__Exercise requirements__. Both the line with "Side-chain replacements in" and the line with "Predicted complex (target, then" in the records below must appear in the output, along with every line between them, exactly and with nothing added.

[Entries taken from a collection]

----------------------------------------

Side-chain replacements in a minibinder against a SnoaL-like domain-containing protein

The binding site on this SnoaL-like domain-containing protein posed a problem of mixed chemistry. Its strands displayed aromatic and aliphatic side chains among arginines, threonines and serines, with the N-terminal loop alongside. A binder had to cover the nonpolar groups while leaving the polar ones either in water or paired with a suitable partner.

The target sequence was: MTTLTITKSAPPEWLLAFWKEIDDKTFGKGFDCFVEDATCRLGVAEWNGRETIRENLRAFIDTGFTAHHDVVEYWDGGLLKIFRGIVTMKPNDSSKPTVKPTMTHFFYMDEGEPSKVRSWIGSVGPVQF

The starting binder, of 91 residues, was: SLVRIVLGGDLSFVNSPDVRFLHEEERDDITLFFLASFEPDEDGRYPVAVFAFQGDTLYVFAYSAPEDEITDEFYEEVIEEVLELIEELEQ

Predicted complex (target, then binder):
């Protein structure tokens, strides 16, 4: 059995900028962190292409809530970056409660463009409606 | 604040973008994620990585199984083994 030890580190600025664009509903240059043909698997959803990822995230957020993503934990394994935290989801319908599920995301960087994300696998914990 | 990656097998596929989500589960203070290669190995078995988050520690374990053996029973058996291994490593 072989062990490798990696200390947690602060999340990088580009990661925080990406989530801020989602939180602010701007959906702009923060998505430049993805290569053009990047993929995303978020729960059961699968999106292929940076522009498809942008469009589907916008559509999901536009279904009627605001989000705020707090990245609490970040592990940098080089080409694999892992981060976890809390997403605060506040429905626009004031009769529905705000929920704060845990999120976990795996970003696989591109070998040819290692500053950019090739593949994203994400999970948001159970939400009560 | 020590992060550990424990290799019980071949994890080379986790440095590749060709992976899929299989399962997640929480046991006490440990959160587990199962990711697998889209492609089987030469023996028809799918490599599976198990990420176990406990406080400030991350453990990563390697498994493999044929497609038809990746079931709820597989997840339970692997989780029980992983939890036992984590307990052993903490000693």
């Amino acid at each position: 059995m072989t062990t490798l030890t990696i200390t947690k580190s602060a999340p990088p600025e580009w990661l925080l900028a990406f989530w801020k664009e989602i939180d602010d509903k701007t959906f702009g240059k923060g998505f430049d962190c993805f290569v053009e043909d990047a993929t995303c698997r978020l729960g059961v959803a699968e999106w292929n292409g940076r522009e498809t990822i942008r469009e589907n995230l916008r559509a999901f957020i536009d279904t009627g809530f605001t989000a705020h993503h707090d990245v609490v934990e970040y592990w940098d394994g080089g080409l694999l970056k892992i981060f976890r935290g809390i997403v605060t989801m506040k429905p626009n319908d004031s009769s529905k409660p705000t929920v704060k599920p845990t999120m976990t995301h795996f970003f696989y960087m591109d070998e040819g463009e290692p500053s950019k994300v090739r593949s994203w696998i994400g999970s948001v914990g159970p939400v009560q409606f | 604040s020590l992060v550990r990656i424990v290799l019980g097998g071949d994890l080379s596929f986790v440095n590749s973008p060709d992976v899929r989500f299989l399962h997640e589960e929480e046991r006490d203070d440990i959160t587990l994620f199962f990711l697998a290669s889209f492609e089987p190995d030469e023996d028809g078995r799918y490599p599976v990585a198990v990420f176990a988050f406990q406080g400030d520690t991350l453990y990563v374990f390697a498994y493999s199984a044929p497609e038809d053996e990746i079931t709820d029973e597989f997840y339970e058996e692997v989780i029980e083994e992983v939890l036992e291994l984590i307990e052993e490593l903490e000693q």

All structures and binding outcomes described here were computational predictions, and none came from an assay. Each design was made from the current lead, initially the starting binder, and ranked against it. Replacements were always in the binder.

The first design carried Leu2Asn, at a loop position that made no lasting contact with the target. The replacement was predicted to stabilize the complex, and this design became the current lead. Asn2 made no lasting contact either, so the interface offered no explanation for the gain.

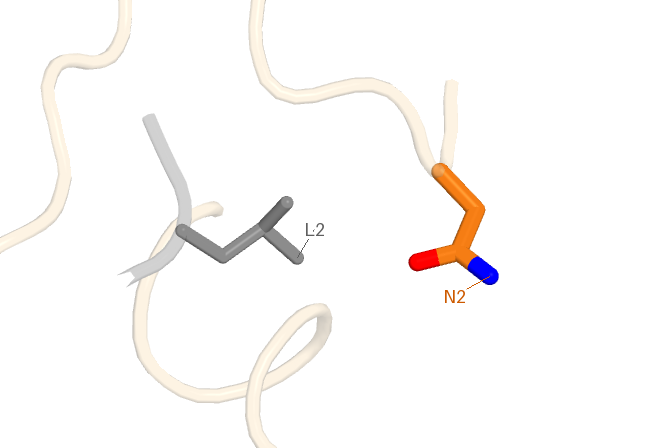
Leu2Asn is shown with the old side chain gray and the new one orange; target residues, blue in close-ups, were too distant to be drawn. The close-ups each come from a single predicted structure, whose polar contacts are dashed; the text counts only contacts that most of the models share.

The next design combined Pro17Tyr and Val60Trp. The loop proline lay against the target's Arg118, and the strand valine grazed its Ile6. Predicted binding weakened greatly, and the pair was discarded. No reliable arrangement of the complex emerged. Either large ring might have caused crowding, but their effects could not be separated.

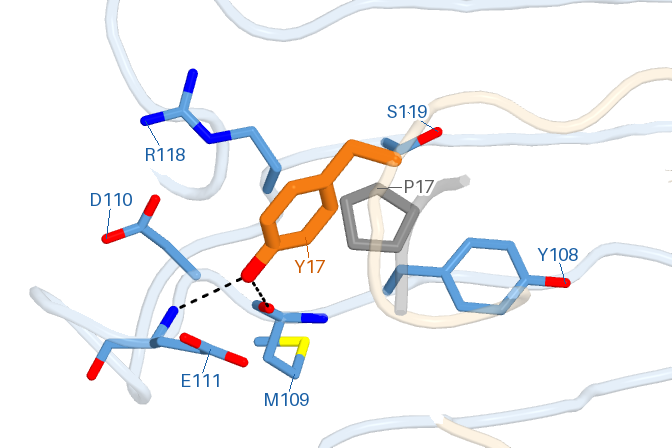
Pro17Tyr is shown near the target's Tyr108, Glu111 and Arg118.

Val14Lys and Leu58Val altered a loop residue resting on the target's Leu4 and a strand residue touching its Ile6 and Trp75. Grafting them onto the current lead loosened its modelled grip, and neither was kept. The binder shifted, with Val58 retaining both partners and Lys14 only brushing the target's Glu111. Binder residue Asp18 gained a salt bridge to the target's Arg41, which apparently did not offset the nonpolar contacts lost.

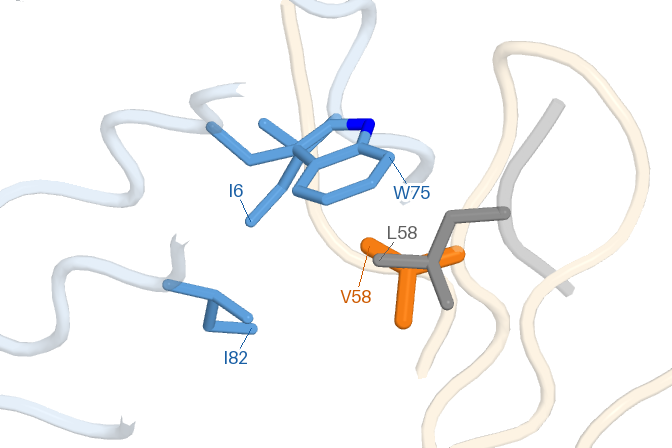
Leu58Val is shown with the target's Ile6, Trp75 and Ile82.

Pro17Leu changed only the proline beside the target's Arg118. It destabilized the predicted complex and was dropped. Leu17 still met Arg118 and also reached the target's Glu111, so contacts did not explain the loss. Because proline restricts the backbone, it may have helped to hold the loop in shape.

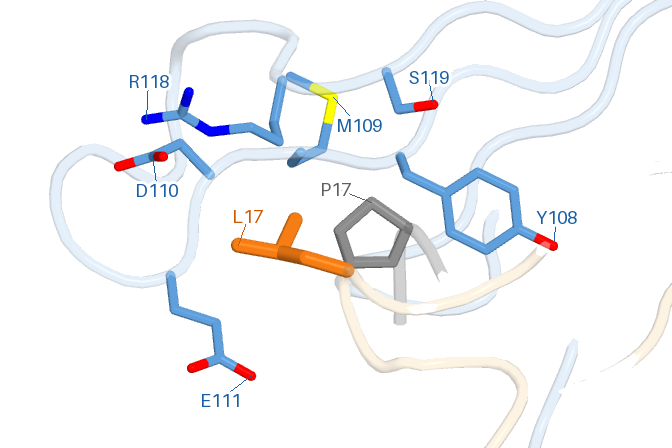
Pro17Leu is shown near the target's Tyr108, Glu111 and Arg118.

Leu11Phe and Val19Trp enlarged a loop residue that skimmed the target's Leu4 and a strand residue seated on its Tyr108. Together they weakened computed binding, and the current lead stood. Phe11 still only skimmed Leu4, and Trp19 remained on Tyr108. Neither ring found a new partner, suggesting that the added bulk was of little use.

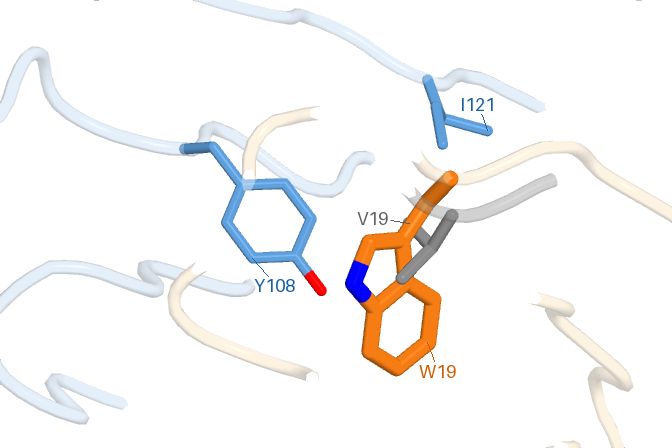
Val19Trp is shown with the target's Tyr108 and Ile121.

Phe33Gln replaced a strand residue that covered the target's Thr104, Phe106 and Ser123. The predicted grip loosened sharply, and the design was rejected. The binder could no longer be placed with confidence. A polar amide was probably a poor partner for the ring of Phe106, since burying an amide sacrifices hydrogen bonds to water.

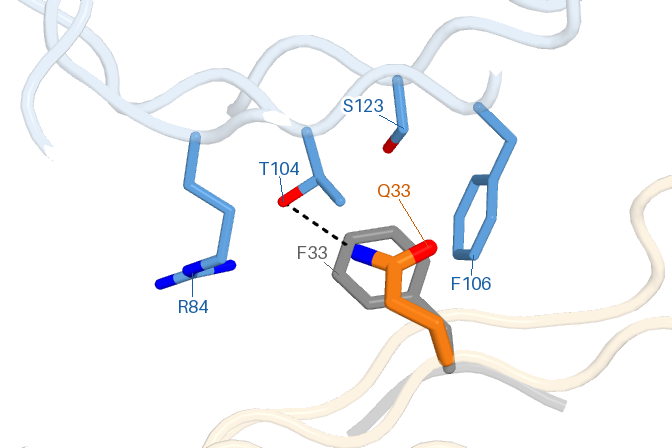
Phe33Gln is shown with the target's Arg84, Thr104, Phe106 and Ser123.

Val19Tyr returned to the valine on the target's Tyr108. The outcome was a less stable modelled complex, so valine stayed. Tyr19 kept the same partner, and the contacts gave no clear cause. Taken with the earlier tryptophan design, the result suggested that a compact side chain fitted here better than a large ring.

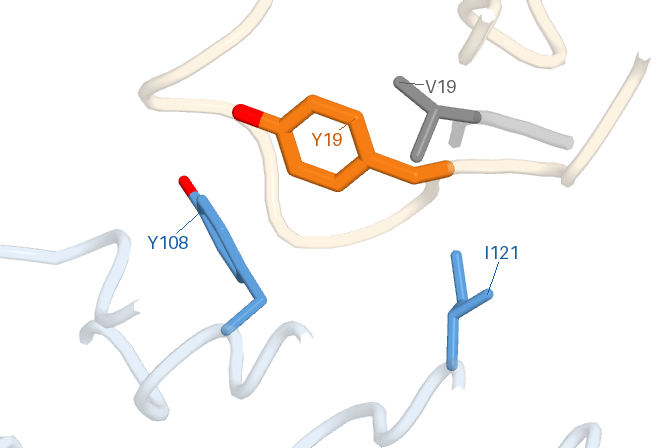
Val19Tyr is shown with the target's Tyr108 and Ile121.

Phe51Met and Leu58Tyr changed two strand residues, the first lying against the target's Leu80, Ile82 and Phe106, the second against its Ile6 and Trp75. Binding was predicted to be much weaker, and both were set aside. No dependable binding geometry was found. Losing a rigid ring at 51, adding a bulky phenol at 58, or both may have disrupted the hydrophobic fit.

----------------------------------------

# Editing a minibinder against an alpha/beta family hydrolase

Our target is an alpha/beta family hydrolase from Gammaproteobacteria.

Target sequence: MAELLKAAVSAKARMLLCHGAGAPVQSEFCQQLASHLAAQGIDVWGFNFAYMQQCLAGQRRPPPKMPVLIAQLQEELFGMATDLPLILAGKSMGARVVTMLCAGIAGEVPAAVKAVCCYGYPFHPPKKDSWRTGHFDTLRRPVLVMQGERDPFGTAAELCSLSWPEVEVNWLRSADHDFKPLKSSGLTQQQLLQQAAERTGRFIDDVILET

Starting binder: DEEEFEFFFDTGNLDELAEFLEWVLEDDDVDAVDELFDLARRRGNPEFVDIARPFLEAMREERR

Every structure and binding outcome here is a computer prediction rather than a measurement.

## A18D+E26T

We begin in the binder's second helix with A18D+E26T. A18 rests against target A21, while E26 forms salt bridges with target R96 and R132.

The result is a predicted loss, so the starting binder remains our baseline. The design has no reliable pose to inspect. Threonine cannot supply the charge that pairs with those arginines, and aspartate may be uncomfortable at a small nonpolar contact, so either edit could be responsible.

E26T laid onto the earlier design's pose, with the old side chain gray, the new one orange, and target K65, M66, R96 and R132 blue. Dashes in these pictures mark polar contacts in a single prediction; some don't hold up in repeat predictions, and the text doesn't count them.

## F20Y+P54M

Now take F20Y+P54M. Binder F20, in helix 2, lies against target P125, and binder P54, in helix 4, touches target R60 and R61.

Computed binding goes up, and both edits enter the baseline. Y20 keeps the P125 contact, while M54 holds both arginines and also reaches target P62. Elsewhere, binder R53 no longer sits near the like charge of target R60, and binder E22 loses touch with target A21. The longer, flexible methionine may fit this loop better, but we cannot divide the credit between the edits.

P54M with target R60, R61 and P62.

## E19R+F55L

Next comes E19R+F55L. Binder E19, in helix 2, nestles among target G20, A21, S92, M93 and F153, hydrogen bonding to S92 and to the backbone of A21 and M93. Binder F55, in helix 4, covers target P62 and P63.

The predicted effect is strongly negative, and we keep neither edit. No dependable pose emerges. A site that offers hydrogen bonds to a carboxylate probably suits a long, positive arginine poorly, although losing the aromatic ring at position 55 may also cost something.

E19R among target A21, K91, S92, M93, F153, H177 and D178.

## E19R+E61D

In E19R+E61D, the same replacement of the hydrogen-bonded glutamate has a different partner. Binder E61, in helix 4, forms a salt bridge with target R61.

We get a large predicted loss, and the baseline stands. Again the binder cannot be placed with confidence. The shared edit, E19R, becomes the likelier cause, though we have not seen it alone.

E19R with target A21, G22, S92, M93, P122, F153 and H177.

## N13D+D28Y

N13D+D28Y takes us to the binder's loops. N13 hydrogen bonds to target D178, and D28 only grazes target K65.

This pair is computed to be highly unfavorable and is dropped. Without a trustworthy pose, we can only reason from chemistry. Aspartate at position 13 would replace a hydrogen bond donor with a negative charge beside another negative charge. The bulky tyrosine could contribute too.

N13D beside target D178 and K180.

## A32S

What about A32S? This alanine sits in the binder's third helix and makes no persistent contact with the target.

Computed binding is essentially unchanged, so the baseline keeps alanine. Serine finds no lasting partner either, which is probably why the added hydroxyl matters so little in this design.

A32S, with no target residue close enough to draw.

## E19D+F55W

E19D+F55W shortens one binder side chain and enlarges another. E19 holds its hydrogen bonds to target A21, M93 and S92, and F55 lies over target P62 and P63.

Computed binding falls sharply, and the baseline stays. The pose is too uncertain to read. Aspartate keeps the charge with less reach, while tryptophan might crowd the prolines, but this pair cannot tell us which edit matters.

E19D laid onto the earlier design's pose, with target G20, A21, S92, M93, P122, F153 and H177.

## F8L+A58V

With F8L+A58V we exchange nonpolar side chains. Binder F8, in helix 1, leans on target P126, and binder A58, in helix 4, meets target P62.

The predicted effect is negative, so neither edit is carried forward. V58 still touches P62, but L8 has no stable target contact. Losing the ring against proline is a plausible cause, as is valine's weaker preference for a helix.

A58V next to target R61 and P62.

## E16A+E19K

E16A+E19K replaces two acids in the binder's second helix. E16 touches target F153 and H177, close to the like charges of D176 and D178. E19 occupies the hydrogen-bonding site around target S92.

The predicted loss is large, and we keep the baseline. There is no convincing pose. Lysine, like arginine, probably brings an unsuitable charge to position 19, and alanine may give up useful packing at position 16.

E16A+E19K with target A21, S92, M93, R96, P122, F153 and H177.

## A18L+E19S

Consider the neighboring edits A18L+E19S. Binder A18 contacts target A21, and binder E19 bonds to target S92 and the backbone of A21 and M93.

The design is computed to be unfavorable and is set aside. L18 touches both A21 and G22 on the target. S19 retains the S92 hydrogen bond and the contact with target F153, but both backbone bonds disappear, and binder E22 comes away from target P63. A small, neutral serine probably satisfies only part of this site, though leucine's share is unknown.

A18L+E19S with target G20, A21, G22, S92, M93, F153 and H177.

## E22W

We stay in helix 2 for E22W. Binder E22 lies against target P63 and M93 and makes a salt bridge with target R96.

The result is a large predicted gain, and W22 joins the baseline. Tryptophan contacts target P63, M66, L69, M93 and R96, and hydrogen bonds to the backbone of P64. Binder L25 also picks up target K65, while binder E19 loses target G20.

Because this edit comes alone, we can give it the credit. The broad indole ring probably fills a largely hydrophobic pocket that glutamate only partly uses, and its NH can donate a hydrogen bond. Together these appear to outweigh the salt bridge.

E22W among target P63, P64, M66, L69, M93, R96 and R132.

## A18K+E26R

----------------------------------------

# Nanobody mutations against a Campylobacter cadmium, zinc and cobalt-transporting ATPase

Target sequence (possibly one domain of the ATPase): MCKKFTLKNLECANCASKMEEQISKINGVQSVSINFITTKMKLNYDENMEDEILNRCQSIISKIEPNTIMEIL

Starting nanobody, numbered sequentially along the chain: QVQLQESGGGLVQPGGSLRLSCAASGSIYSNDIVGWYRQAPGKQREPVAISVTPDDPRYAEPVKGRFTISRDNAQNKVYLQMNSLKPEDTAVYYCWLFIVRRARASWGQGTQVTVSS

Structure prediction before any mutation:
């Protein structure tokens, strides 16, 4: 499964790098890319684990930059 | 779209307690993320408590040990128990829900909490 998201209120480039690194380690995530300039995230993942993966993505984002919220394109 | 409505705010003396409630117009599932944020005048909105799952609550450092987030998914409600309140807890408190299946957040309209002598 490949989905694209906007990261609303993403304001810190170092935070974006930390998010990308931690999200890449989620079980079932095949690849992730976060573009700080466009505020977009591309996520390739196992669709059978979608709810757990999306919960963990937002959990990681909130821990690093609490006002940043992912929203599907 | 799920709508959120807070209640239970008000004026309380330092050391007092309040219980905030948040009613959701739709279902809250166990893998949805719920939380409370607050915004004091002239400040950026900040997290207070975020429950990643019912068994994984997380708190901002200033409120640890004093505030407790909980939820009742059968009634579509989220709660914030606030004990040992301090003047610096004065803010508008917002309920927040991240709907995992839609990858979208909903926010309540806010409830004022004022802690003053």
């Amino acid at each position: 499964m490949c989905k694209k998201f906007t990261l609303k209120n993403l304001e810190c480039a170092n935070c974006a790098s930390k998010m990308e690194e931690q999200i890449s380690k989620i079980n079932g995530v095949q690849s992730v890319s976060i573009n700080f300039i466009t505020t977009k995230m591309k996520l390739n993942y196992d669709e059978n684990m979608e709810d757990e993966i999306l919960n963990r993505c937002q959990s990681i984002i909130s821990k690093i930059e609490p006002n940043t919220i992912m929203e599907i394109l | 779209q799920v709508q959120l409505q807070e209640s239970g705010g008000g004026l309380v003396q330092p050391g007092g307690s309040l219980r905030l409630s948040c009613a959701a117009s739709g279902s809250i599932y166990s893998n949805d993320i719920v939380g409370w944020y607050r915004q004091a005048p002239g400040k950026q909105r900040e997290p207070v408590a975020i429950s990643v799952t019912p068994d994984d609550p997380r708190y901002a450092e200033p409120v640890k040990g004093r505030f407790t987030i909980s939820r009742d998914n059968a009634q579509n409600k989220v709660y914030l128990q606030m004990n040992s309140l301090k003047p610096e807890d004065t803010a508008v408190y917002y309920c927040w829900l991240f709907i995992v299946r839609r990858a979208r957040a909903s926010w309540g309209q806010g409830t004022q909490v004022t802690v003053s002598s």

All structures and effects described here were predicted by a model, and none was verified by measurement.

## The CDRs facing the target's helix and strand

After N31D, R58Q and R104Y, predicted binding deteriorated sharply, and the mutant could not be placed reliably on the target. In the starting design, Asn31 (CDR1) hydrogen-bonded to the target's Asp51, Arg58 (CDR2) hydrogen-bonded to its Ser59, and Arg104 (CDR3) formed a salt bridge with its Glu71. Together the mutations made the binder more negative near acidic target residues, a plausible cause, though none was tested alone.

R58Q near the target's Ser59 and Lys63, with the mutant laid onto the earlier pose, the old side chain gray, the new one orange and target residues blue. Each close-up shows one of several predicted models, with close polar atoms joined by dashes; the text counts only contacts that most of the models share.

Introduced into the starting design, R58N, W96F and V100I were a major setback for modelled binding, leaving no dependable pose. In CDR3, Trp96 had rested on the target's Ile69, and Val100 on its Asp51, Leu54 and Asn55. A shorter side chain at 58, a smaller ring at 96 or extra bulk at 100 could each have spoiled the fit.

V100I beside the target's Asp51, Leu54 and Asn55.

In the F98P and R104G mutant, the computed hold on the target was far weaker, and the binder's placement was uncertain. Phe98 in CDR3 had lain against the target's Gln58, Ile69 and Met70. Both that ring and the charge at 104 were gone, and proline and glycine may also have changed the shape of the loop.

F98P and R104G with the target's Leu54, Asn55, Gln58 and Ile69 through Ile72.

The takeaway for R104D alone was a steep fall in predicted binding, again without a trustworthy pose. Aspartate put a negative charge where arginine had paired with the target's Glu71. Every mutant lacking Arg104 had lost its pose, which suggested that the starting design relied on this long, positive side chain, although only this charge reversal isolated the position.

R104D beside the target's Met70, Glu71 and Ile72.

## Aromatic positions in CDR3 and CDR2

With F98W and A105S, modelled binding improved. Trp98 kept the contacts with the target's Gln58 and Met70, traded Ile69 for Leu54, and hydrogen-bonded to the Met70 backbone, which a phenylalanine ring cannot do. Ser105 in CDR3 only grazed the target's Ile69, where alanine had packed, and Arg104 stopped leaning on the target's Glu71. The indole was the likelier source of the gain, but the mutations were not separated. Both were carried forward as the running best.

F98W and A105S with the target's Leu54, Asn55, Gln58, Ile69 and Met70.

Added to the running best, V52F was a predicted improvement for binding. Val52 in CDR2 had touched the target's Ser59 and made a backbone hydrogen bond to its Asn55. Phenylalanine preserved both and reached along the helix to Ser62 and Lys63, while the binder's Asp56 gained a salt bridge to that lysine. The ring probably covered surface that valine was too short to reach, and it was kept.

----------------------------------------

__Written reply__.
Side-chain replacements in a minibinder against a SnoaL-like domain-containing protein

The binding site on this SnoaL-like domain-containing protein posed a problem of mixed chemistry. Its strands displayed aromatic and aliphatic side chains among arginines, threonines and serines, with the N-terminal loop alongside. A binder had to cover the nonpolar groups while leaving the polar ones either in water or paired with a suitable partner.

The target sequence was: MTTLTITKSAPPEWLLAFWKEIDDKTFGKGFDCFVEDATCRLGVAEWNGRETIRENLRAFIDTGFTAHHDVVEYWDGGLLKIFRGIVTMKPNDSSKPTVKPTMTHFFYMDEGEPSKVRSWIGSVGPVQF

The starting binder, of 91 residues, was: SLVRIVLGGDLSFVNSPDVRFLHEEERDDITLFFLASFEPDEDGRYPVAVFAFQGDTLYVFAYSAPEDEITDEFYEEVIEEVLELIEELEQ

Predicted complex (target, then binder):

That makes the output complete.